Wir Menschen sind Bindungswesen, von unserer Geburt bis zu unserem Tode. Wir brauchen Bindung, Wärme, Fürsorge und liebende Augen, in denen wir uns selbst spiegeln und erkennen können. Die Liebe in den Augen der Eltern wird zur Liebe des Kindes zu sich selbst. Kinder brauchen die liebenden Blicke der Erwachsenen, die ausdrücken „Ich bin für Dich da, Du bist okay, so wie Du bist!“ Dieses Okay wird zum inneren „Ich bin ok! Ich bin liebenswert!“

Doch nicht immer können Eltern diese Liebe schenken. Manchmal haben Eltern eigene Bindungsverletzungen, hatten bereits Eltern, die nicht für sie da sein konnten, haben Ängste, sind überfordert oder emotional abwesend. Dadurch entwickelt sich im Kind der Glaube „Ich bin nicht okay, ich bin nicht liebenswert, ich bin schuld, ich bin einsam, ich muss mich anstrengen, ich genüge nicht“. Die Folge sind chronische Scham, chronische Schuldgefühle, Selbstvorwürfe oder Schuldabwehr gegenüber anderen. Diese führen oft ihr Eigenleben in uns – oft unbewusst, manchmal ein Leben lang.

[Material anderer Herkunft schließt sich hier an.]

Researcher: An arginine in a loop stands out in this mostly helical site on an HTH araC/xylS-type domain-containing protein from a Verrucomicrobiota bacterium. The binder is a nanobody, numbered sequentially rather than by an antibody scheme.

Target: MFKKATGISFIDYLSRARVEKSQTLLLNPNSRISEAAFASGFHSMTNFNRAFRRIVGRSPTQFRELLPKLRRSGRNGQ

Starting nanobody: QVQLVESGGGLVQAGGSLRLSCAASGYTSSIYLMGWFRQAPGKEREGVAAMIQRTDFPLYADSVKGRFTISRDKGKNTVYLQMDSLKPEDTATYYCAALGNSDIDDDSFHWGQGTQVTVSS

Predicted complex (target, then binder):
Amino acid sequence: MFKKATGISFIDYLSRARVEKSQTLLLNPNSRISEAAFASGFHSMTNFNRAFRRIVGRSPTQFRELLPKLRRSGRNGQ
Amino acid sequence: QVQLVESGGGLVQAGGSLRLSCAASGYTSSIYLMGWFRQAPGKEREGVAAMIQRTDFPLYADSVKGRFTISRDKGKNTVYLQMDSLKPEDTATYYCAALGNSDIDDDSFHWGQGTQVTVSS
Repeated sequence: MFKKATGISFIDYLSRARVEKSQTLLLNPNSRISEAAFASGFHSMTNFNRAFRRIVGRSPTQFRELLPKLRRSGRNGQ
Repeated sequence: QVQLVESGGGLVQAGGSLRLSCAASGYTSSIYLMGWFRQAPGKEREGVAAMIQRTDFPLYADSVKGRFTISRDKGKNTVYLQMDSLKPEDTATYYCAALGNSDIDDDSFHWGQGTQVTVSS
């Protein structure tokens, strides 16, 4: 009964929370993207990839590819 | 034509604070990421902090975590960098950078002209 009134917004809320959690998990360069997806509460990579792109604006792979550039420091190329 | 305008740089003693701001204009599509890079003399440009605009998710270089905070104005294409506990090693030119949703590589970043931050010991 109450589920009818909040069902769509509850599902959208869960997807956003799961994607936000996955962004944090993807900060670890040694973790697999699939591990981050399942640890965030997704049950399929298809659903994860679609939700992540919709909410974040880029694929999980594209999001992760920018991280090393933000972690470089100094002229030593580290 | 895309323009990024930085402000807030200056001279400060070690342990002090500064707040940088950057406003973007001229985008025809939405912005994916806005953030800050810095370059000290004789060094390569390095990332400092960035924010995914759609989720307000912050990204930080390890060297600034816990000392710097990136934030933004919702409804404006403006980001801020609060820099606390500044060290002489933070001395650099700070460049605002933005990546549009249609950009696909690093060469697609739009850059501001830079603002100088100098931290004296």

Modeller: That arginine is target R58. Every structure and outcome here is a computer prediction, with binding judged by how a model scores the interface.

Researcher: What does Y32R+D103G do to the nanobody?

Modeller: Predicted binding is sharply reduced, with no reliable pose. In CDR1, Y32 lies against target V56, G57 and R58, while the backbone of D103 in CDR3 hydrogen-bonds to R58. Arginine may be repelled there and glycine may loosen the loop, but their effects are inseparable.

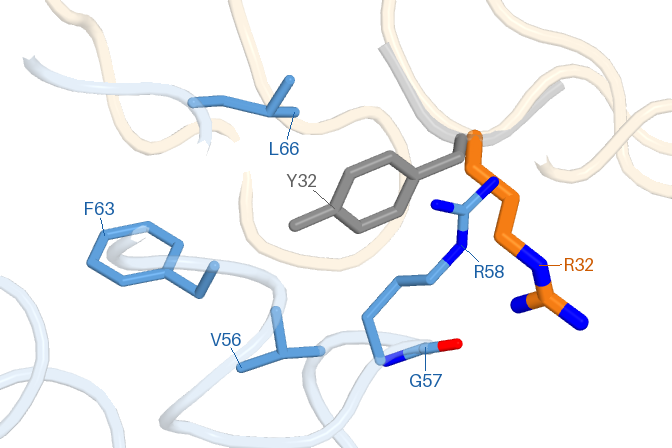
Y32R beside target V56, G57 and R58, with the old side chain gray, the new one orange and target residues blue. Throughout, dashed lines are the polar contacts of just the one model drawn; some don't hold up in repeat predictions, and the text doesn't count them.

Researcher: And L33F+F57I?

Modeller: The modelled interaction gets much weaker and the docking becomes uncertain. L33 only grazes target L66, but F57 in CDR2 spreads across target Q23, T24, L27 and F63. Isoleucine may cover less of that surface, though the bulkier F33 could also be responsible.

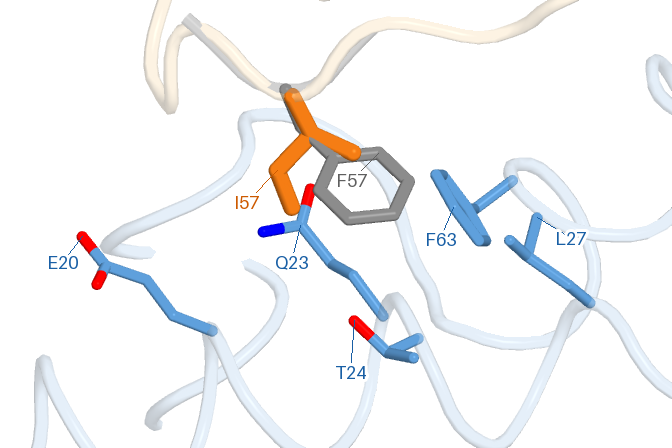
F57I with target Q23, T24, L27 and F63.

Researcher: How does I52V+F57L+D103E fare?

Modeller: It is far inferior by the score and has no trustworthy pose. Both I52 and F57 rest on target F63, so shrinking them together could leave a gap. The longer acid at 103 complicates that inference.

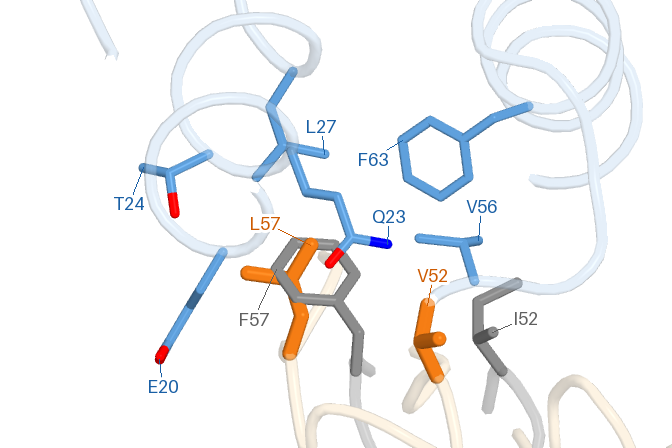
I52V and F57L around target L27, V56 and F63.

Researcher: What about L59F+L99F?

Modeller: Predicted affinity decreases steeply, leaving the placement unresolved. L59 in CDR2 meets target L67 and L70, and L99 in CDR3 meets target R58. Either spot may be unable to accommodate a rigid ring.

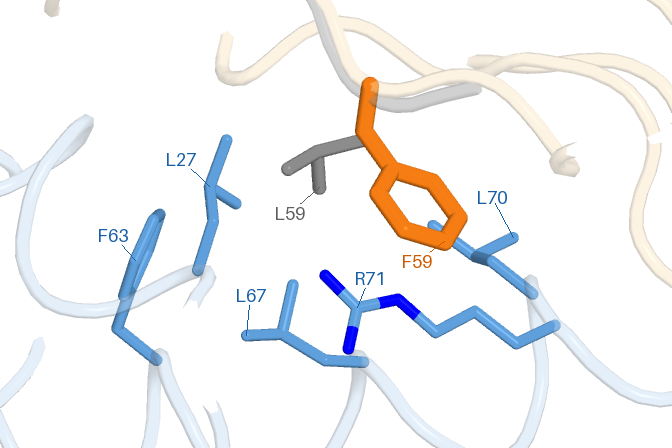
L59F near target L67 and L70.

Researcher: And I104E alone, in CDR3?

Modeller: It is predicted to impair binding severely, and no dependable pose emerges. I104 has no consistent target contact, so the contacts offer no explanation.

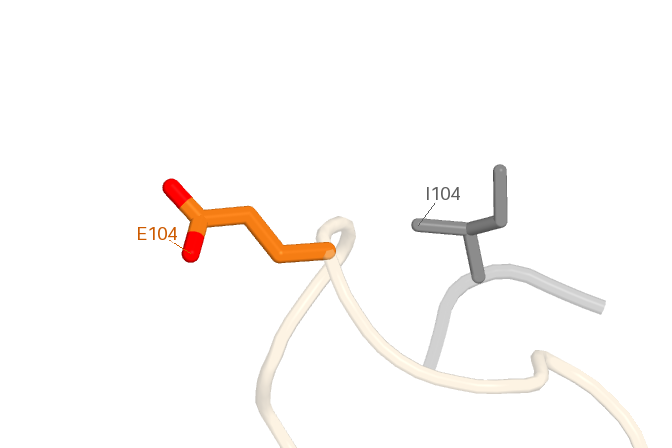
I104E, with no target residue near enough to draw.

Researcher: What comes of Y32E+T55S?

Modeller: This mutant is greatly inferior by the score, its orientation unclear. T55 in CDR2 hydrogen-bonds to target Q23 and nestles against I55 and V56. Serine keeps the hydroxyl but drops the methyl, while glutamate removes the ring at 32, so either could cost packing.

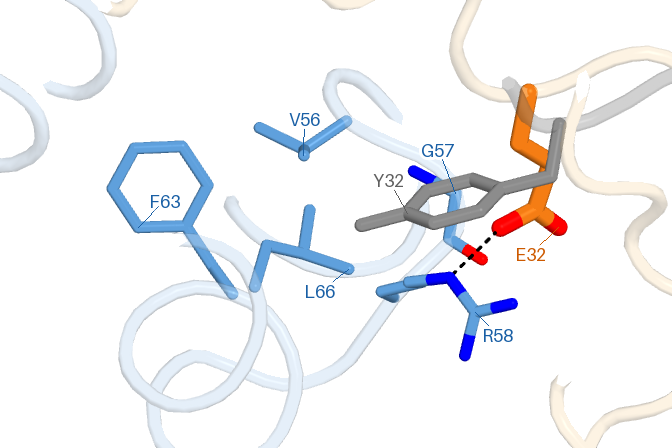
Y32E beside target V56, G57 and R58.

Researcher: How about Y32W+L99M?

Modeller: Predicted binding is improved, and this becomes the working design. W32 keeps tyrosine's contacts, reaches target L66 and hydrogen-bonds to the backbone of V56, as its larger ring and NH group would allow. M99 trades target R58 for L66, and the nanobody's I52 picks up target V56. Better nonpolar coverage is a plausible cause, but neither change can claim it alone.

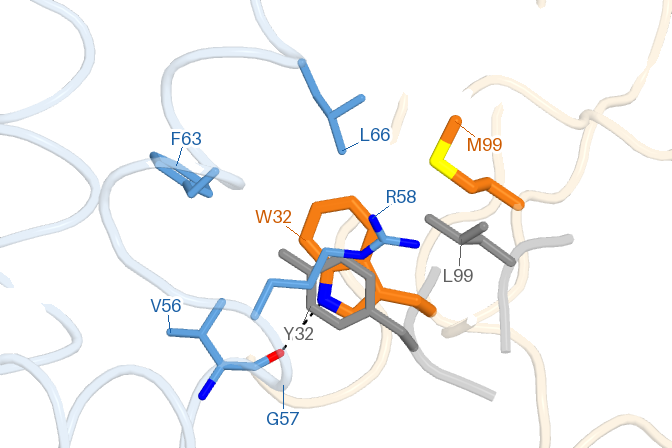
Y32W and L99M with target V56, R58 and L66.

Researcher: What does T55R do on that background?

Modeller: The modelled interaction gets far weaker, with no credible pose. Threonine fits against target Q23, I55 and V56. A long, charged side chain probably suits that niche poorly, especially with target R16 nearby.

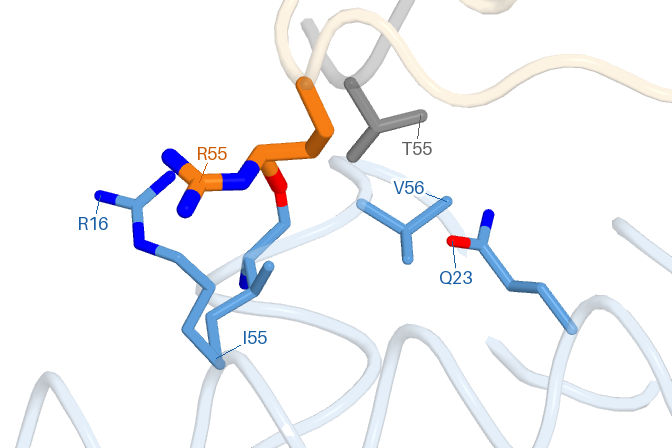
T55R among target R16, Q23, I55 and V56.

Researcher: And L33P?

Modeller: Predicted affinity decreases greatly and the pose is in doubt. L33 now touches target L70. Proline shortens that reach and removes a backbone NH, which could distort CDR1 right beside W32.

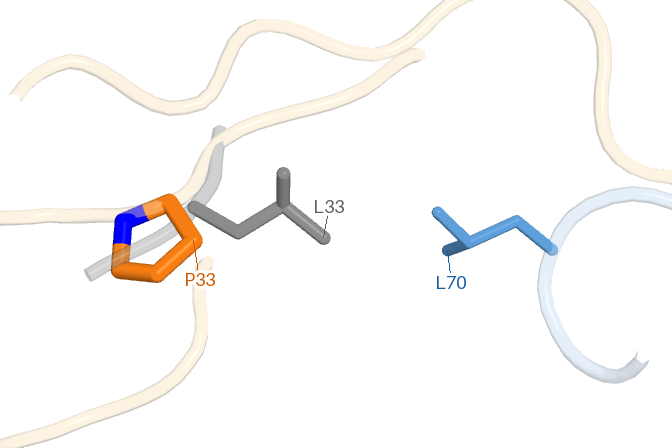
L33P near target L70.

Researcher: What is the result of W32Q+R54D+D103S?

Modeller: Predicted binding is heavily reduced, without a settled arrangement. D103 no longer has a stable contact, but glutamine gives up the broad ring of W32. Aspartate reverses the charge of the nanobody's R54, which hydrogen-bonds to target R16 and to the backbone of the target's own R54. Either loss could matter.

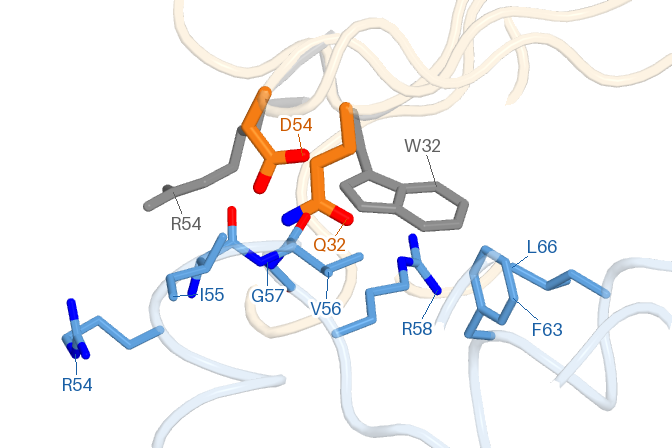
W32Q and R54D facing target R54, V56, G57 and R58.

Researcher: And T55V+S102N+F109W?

Wir Menschen versuchen, diese schmerzhaften Erfahrungen, Ängste und negativen Glaubessätze zu bewältigen. Wir entwickeln eine Vielzahl von Schutzmustern: Wir deckeln und zeigen unsere Gefühle nicht nach außen, wir rationalisieren, intellektualisieren, flüchten in Süchte, manchmal in Spiritualität, oder wir erzählen uns, dass wir gut allein klarkommen und niemanden brauchen. Oft kümmern wir uns auch um andere Menschen, um unsere eigene Bedürftigkeit nicht zu fühlen. Oder wir tragen nagende Wut und Ärger in uns, sind getrieben und hungern nach Liebe. Die Sehnsucht nach Bindung und Liebe treibt uns an, weil wir Menschen sind und Bindung ein tiefes menschliches Grundbedürfnis. Oft wiederholen wir auf tragische Weise unsere erfahrene Bindungsnot in unseren Liebesbeziehungen. Denn die Bindungen, die wir als Liebespaar eingehen, sind eine erwachsene Version von Eltern-Kind-Bindung. (Sue Johnson: https://www.youtube.com/watch?v=a0IYQGXiJxw).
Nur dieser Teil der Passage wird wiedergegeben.